**What needs to be done:** Of the material below, the lines to be retyped are those from the line containing "Q: How about binder Glu3 to Arg" through the line containing "Q: What does binder Tyr36 to Asn do?", inclusive; reproduce them exactly.

**Provided material:**

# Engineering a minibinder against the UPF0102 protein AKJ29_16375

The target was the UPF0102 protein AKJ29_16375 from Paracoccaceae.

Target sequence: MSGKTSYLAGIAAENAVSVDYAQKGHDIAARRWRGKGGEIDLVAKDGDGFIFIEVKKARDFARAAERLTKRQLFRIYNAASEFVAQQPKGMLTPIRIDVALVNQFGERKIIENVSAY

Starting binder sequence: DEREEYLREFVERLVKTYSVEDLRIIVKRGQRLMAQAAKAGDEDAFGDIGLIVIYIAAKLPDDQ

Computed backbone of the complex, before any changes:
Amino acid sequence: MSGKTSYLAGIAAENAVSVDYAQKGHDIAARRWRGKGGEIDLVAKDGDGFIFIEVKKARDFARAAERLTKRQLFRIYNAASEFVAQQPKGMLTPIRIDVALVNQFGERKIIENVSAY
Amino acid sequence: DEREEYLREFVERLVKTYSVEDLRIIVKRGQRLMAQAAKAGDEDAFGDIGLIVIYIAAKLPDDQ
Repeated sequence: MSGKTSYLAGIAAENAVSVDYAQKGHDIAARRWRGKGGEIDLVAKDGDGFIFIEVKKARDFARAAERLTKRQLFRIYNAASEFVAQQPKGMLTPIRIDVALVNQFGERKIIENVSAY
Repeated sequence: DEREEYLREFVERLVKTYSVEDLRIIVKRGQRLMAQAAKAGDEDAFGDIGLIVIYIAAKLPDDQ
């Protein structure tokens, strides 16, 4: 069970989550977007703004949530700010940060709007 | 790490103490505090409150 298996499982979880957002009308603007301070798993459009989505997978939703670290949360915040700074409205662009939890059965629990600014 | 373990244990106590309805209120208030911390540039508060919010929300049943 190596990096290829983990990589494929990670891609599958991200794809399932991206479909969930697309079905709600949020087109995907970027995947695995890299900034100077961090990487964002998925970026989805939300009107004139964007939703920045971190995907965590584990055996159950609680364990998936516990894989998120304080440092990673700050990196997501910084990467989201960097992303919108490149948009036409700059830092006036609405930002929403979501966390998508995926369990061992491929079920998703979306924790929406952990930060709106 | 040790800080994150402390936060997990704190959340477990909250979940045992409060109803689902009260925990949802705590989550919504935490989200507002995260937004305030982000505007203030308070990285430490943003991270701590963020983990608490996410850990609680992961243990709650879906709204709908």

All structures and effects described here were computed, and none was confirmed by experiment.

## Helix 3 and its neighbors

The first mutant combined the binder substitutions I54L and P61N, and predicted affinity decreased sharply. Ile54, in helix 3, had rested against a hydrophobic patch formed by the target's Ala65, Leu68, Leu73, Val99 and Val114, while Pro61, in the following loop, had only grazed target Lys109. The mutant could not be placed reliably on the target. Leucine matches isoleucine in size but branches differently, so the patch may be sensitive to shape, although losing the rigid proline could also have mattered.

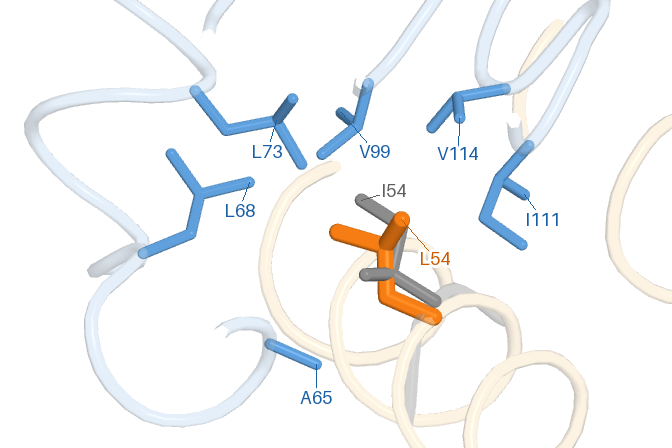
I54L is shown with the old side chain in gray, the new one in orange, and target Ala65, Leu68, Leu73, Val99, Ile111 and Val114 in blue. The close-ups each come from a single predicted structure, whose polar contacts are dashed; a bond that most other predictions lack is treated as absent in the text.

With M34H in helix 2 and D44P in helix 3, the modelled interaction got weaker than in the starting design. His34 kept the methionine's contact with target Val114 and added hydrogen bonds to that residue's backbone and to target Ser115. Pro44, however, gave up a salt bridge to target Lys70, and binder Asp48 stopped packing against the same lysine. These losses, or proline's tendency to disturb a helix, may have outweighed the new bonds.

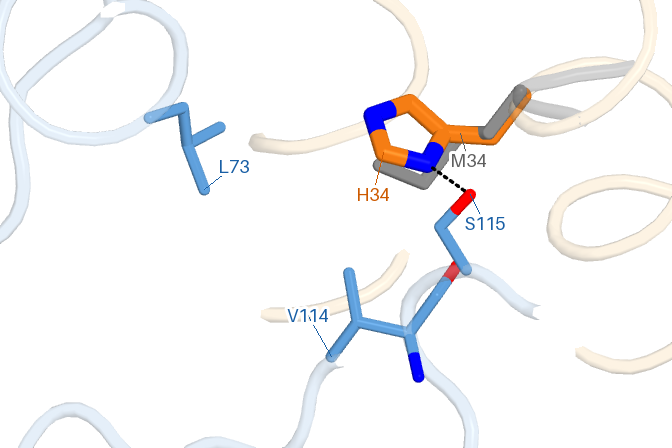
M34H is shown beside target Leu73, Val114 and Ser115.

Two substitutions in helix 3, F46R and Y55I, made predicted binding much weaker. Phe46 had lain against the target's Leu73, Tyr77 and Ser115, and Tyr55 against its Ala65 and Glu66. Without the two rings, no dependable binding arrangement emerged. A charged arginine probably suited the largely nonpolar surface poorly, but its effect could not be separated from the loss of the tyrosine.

---

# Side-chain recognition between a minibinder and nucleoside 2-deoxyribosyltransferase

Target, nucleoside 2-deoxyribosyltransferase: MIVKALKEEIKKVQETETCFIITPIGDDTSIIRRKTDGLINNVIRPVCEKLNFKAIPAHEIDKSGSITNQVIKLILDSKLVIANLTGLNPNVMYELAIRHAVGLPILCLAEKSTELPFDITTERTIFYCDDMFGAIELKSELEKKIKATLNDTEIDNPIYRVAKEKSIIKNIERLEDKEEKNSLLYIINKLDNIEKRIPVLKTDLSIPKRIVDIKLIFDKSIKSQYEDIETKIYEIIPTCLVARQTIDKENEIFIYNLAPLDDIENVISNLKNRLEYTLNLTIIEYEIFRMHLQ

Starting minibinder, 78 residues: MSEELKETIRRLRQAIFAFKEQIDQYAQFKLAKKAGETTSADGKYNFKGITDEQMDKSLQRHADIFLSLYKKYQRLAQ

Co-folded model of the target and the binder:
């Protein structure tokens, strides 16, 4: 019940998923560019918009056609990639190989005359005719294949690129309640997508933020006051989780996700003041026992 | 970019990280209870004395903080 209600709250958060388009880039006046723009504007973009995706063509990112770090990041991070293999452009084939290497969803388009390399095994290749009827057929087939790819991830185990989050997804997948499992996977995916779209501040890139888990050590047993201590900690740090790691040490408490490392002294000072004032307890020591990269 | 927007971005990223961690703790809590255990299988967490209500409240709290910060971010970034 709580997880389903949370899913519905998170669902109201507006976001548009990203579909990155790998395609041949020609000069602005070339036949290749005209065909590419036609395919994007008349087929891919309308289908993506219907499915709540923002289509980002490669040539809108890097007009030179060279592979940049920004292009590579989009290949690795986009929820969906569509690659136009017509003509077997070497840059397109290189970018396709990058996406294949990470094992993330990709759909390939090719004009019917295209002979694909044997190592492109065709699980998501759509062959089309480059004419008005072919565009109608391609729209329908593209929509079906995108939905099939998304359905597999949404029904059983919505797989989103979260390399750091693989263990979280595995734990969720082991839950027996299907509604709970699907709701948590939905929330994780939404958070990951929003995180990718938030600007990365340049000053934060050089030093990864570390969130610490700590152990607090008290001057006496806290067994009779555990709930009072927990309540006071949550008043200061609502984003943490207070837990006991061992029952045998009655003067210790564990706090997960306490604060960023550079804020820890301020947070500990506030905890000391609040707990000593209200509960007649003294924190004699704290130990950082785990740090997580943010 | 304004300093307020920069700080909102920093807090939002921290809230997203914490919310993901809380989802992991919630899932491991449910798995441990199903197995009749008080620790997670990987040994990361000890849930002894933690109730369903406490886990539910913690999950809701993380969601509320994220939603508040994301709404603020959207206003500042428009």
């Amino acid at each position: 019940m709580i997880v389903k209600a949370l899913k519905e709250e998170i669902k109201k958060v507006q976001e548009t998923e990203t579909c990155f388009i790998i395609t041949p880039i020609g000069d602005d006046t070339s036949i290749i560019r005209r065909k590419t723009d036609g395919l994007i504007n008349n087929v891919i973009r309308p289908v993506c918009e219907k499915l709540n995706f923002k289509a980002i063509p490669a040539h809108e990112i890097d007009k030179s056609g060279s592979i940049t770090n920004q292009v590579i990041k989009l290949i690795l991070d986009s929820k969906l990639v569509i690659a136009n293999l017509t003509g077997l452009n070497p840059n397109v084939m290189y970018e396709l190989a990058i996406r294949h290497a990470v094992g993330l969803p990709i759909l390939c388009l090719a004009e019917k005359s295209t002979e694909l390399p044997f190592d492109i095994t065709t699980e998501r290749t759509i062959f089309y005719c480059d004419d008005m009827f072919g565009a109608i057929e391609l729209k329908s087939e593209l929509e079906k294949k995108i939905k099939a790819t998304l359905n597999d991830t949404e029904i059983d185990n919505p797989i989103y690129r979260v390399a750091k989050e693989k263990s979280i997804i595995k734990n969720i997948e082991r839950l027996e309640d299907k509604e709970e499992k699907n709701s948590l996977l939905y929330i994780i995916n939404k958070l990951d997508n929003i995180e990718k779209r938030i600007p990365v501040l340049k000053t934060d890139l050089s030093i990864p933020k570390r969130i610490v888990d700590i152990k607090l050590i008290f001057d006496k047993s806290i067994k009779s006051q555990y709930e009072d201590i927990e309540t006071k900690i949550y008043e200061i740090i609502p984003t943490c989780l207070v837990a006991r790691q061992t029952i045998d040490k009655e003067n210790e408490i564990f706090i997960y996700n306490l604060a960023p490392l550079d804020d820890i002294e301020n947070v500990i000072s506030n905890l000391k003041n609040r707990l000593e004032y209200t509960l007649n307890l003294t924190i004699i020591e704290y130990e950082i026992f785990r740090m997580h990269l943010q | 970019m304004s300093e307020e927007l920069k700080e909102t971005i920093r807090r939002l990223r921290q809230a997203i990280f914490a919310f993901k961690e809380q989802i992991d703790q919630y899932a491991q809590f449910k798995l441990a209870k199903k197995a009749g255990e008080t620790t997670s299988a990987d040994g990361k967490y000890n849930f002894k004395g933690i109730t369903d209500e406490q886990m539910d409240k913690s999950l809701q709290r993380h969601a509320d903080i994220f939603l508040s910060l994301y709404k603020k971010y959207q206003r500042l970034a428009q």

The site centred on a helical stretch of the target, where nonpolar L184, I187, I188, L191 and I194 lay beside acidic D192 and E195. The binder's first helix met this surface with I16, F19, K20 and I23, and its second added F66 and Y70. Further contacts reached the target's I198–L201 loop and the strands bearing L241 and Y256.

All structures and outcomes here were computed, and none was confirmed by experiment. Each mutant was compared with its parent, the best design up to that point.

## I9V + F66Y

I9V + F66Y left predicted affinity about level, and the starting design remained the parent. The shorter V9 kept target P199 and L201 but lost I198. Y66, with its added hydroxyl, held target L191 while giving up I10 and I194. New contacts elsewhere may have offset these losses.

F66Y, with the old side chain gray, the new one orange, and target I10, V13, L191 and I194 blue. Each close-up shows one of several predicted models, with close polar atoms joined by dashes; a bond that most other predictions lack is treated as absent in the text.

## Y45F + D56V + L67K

...

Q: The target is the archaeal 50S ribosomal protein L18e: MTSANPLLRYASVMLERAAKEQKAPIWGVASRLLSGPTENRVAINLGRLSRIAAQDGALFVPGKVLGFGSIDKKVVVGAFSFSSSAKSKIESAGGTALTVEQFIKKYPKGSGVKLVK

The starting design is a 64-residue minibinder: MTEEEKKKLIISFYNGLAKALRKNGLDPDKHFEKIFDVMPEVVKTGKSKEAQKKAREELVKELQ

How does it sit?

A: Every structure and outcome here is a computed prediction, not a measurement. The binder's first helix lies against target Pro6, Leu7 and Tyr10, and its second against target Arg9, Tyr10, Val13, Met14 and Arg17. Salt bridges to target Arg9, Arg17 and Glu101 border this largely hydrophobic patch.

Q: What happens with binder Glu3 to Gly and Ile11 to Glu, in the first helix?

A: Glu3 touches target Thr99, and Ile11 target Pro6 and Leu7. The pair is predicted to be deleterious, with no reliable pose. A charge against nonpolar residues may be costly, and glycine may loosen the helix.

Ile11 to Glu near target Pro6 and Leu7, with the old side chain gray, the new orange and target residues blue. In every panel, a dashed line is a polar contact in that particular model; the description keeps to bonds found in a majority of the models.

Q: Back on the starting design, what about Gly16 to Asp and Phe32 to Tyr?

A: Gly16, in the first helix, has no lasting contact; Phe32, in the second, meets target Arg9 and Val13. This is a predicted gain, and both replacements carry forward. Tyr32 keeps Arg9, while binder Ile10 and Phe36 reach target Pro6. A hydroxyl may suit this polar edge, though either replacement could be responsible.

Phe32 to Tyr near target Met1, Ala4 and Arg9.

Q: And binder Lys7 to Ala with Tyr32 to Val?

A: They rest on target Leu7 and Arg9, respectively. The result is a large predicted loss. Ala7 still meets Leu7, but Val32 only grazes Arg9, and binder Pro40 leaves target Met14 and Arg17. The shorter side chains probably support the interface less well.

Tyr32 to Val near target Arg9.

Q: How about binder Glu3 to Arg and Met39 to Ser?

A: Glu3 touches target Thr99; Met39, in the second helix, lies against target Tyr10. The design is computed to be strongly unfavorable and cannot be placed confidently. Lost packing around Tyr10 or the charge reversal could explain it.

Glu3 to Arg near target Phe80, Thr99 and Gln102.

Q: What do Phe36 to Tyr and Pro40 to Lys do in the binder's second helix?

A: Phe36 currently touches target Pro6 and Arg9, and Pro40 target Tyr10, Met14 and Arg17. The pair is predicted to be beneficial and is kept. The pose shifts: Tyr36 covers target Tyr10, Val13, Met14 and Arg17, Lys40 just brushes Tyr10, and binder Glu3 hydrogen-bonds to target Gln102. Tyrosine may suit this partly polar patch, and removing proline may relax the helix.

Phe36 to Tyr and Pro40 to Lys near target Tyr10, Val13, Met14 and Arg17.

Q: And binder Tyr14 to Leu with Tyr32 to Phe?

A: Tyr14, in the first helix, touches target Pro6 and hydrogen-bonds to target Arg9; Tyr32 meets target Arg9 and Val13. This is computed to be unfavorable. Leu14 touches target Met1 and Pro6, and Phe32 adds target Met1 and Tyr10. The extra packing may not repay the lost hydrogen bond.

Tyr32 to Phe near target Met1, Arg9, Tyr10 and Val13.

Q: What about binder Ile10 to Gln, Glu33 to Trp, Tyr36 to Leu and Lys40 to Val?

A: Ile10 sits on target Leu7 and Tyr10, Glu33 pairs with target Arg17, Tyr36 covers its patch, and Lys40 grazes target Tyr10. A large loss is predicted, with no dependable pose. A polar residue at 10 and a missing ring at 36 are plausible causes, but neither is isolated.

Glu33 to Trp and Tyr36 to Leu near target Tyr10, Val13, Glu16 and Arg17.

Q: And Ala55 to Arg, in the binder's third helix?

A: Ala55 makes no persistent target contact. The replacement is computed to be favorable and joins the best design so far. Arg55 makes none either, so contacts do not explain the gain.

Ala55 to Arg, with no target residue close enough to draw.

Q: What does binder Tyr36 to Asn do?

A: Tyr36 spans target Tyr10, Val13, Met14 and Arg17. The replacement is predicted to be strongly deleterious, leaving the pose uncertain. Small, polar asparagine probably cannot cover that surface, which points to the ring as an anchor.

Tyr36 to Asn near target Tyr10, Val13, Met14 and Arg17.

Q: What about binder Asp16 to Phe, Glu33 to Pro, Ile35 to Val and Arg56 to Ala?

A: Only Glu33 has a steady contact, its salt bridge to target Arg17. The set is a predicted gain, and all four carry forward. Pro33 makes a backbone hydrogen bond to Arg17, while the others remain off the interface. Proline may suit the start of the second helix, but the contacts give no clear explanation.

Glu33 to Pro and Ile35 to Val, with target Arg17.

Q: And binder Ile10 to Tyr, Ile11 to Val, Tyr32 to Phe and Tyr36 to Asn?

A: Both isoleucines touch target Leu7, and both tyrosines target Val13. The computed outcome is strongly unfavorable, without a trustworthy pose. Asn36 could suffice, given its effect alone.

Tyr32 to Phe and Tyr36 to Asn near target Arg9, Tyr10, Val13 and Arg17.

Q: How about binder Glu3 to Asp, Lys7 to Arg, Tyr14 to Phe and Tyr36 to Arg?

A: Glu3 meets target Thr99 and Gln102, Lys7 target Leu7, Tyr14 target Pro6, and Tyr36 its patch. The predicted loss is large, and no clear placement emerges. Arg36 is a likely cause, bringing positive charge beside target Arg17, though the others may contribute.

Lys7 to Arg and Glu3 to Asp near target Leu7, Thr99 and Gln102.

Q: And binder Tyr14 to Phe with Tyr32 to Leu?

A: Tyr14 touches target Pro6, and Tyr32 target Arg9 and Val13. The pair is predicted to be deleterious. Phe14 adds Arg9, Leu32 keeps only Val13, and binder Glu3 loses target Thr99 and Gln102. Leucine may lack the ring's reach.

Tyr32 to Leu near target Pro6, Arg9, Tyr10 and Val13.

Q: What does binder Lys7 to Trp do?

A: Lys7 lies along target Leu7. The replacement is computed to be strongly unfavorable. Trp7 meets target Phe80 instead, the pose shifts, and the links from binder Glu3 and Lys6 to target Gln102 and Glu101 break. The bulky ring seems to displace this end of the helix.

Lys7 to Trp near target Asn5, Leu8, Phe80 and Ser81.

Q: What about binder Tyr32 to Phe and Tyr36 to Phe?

**Answer space:**
Q: How about binder Glu3 to Arg and Met39 to Ser?

A: Glu3 touches target Thr99; Met39, in the second helix, lies against target Tyr10. The design is computed to be strongly unfavorable and cannot be placed confidently. Lost packing around Tyr10 or the charge reversal could explain it.

Glu3 to Arg near target Phe80, Thr99 and Gln102.

Q: What do Phe36 to Tyr and Pro40 to Lys do in the binder's second helix?

A: Phe36 currently touches target Pro6 and Arg9, and Pro40 target Tyr10, Met14 and Arg17. The pair is predicted to be beneficial and is kept. The pose shifts: Tyr36 covers target Tyr10, Val13, Met14 and Arg17, Lys40 just brushes Tyr10, and binder Glu3 hydrogen-bonds to target Gln102. Tyrosine may suit this partly polar patch, and removing proline may relax the helix.

Phe36 to Tyr and Pro40 to Lys near target Tyr10, Val13, Met14 and Arg17.

Q: And binder Tyr14 to Leu with Tyr32 to Phe?

A: Tyr14, in the first helix, touches target Pro6 and hydrogen-bonds to target Arg9; Tyr32 meets target Arg9 and Val13. This is computed to be unfavorable. Leu14 touches target Met1 and Pro6, and Phe32 adds target Met1 and Tyr10. The extra packing may not repay the lost hydrogen bond.

Tyr32 to Phe near target Met1, Arg9, Tyr10 and Val13.

Q: What about binder Ile10 to Gln, Glu33 to Trp, Tyr36 to Leu and Lys40 to Val?

A: Ile10 sits on target Leu7 and Tyr10, Glu33 pairs with target Arg17, Tyr36 covers its patch, and Lys40 grazes target Tyr10. A large loss is predicted, with no dependable pose. A polar residue at 10 and a missing ring at 36 are plausible causes, but neither is isolated.

Glu33 to Trp and Tyr36 to Leu near target Tyr10, Val13, Glu16 and Arg17.

Q: And Ala55 to Arg, in the binder's third helix?

A: Ala55 makes no persistent target contact. The replacement is computed to be favorable and joins the best design so far. Arg55 makes none either, so contacts do not explain the gain.

Ala55 to Arg, with no target residue close enough to draw.

Q: What does binder Tyr36 to Asn do?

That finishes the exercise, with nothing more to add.